Not surprisingly, global statistics indicate that the majority of web traffic around the world is generated from mobile devices (52.2%, see below) and a statistic directly from Google tells us that over 58% of search queries are done on mobile as well. TechJury also tells us that global mobile traffic is projected to triple by 2021.

Mobile web traffic graph

The mobile experience for your website is as relevant as the desktop/laptop experience for your website. According to sweor.com, 57% of users said that they wouldn’t recommend a business with a poor mobile site. 85% of users said that the mobile website should be as good or better than the desktop website. 

Designing mobile based on UX will make mobile adequately responsive. Because the real estate on the screen size is much scarcer, key elements must be placed intentionally for efficient space management. Your buttons should be large enough to be easily pressed. These subtle things and more end up building onto each other to create a responsive site.  It’s all about achieving a delicate balance between the desktop-mobile experience and maintaining the same level of polish on all platforms.

One way some websites tackle responsiveness is offering a separate mobile version of their website served directly to smaller devices. Some URLs begin with an “m” (“m.example.com”) that display the mobile version on a desktop screen. It should be noted that this is a bad practice that Google shuns so your priority should be on serving a single website that is responsive and robust.

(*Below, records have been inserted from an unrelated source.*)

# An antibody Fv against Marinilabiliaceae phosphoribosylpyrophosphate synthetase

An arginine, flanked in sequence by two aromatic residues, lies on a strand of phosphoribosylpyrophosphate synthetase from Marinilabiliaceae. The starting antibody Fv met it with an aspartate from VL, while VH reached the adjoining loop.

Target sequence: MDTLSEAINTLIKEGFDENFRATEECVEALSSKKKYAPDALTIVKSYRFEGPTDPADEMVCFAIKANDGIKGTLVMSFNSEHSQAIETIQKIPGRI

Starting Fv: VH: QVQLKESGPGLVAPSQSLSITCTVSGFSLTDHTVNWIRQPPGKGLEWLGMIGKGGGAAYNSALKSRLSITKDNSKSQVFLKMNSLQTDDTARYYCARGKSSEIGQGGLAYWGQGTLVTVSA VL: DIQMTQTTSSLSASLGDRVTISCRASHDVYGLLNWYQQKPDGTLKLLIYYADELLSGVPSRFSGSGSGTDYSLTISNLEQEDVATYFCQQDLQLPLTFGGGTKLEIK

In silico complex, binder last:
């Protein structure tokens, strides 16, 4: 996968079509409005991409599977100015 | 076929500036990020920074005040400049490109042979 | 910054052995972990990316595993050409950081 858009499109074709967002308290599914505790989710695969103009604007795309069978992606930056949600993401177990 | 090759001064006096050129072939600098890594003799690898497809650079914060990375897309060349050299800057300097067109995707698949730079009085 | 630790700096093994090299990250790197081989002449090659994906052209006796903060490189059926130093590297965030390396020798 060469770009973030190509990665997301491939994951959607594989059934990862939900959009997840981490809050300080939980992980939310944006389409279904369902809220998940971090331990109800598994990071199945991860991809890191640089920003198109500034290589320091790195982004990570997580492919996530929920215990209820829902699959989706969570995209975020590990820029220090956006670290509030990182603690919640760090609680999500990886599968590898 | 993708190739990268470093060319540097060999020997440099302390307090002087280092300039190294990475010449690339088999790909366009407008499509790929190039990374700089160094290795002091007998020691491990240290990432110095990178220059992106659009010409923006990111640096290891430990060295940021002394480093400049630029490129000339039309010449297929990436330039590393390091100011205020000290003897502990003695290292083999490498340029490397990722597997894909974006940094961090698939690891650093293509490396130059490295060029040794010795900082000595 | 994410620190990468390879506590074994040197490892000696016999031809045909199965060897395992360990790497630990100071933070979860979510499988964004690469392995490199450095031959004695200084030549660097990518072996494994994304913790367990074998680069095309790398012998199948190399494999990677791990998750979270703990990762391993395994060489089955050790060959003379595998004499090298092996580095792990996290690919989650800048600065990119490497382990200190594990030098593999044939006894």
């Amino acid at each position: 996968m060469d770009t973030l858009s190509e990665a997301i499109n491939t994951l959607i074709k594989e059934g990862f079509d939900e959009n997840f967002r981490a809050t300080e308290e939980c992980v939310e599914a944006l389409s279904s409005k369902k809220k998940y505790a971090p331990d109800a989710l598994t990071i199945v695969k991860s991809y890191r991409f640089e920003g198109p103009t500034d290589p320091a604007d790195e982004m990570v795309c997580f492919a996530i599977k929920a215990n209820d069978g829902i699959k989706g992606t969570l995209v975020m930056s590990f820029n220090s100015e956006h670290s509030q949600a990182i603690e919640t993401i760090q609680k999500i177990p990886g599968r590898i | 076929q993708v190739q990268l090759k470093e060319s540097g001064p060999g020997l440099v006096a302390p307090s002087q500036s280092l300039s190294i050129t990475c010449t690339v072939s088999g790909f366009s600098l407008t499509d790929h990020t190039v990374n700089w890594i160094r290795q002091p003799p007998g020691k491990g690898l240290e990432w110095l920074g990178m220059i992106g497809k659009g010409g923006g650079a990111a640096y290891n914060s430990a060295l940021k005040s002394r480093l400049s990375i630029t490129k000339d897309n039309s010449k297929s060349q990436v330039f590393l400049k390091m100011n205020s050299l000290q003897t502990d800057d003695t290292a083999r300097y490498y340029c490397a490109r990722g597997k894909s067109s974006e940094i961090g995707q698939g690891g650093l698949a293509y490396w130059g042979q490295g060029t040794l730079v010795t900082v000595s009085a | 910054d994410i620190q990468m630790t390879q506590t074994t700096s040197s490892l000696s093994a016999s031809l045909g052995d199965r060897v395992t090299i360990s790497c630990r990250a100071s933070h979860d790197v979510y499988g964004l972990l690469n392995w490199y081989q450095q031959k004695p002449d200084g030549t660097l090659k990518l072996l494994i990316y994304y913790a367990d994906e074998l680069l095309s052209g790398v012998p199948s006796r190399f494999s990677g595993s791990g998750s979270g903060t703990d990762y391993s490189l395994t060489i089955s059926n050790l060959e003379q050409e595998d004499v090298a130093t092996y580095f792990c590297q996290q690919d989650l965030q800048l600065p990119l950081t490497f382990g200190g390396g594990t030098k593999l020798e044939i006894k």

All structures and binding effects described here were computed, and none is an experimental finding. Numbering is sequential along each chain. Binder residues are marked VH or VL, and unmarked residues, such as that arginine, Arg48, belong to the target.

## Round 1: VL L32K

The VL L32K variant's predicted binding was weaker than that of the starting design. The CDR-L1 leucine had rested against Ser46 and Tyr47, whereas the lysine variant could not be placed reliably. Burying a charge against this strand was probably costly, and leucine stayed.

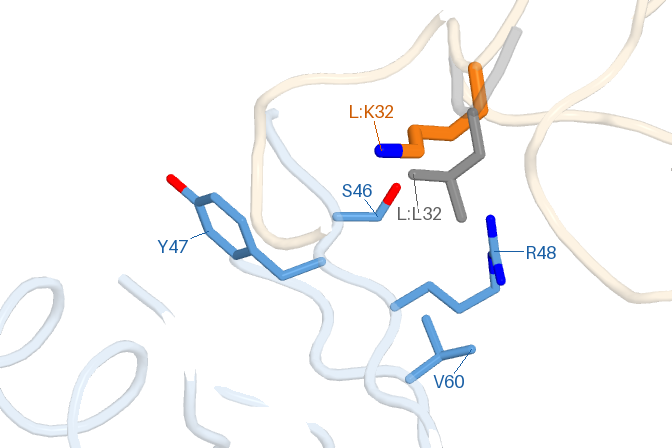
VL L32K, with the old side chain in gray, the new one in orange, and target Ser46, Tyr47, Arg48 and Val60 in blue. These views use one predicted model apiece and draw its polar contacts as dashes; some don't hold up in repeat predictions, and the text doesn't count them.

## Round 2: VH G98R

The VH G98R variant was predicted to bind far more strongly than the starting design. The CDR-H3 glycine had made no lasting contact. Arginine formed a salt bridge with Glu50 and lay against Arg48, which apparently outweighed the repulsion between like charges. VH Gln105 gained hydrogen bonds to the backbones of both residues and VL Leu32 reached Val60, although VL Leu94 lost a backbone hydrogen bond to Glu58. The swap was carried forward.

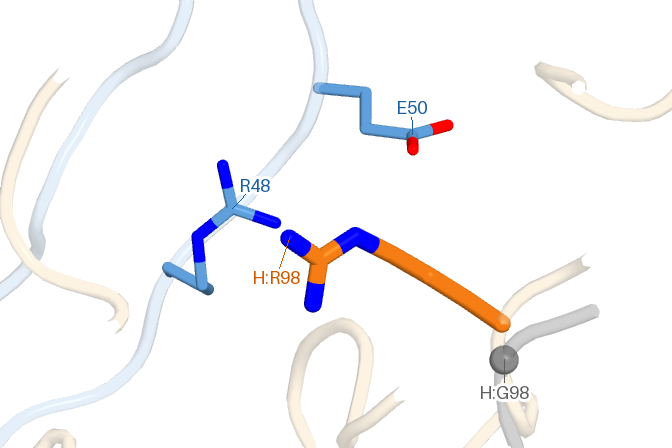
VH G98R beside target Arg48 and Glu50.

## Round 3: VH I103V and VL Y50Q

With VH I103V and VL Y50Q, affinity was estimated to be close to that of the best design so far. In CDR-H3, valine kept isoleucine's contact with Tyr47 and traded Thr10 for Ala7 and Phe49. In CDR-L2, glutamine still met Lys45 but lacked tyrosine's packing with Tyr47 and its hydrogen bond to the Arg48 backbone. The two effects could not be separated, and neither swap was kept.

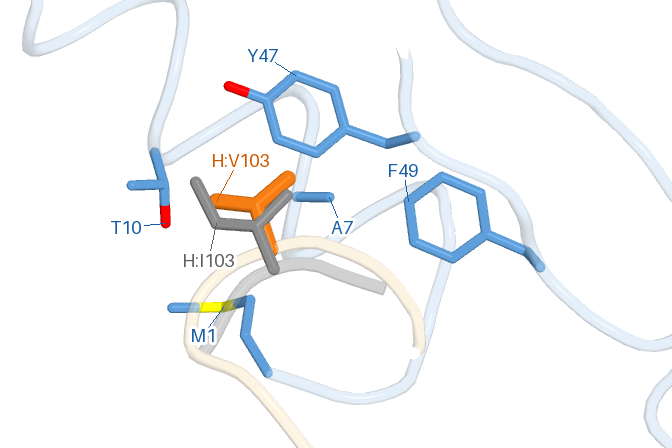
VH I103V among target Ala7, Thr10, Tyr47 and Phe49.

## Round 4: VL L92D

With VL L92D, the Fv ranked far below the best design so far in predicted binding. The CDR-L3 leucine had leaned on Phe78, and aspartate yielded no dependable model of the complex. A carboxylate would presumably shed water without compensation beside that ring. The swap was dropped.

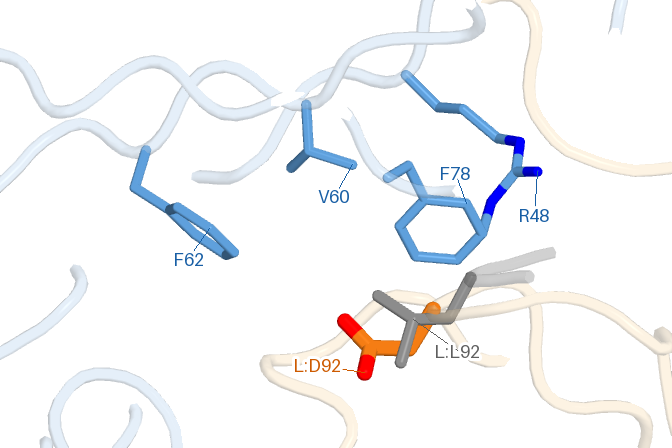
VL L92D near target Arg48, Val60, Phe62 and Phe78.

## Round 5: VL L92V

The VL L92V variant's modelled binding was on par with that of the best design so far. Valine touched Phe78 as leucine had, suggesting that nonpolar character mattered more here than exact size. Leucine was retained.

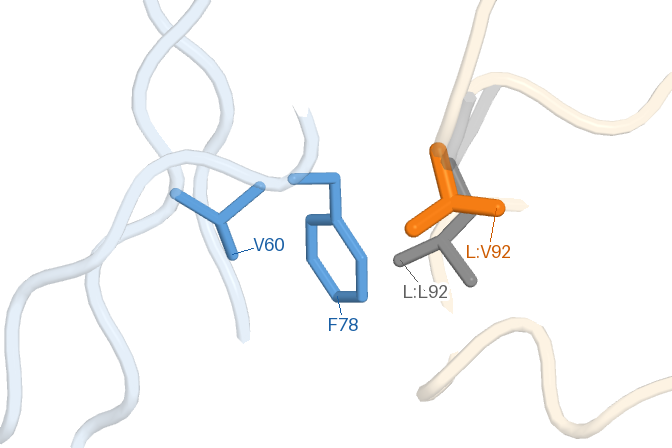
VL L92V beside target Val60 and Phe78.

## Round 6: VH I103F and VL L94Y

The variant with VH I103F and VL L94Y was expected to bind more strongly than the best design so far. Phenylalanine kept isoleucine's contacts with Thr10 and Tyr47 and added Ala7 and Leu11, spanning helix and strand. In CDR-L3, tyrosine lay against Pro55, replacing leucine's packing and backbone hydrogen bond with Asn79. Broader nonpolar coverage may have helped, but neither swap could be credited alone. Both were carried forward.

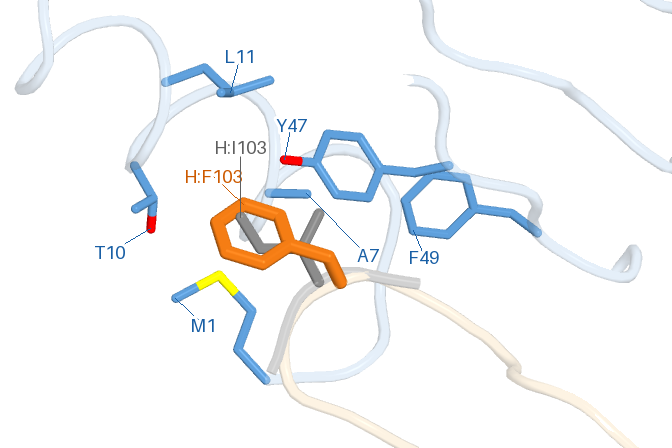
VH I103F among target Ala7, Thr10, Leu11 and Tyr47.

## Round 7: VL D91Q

Try examining your website on your phone and several different browsers. If your site is from the pre-smartphone area, there’s a good chance that smaller devices weren’t considered when it was built. Even if the website was made in the last few years, the mobile version might not have received the same level of care and attention.

taking notes auditing website

Conclusion

If you’ve evaluated your website, perhaps you’ve concluded that your website doesn’t necessarily need a whole redoing. Sometimes the solution is building upon what’s already there and fixing some minor issues rather than starting over. The answer might even be a separate landing page with simple goals that meet the immediate needs of your business. However, sometimes the only answer is a full website rebuild.

Whatever your answer may be, a proper website audit can get you there.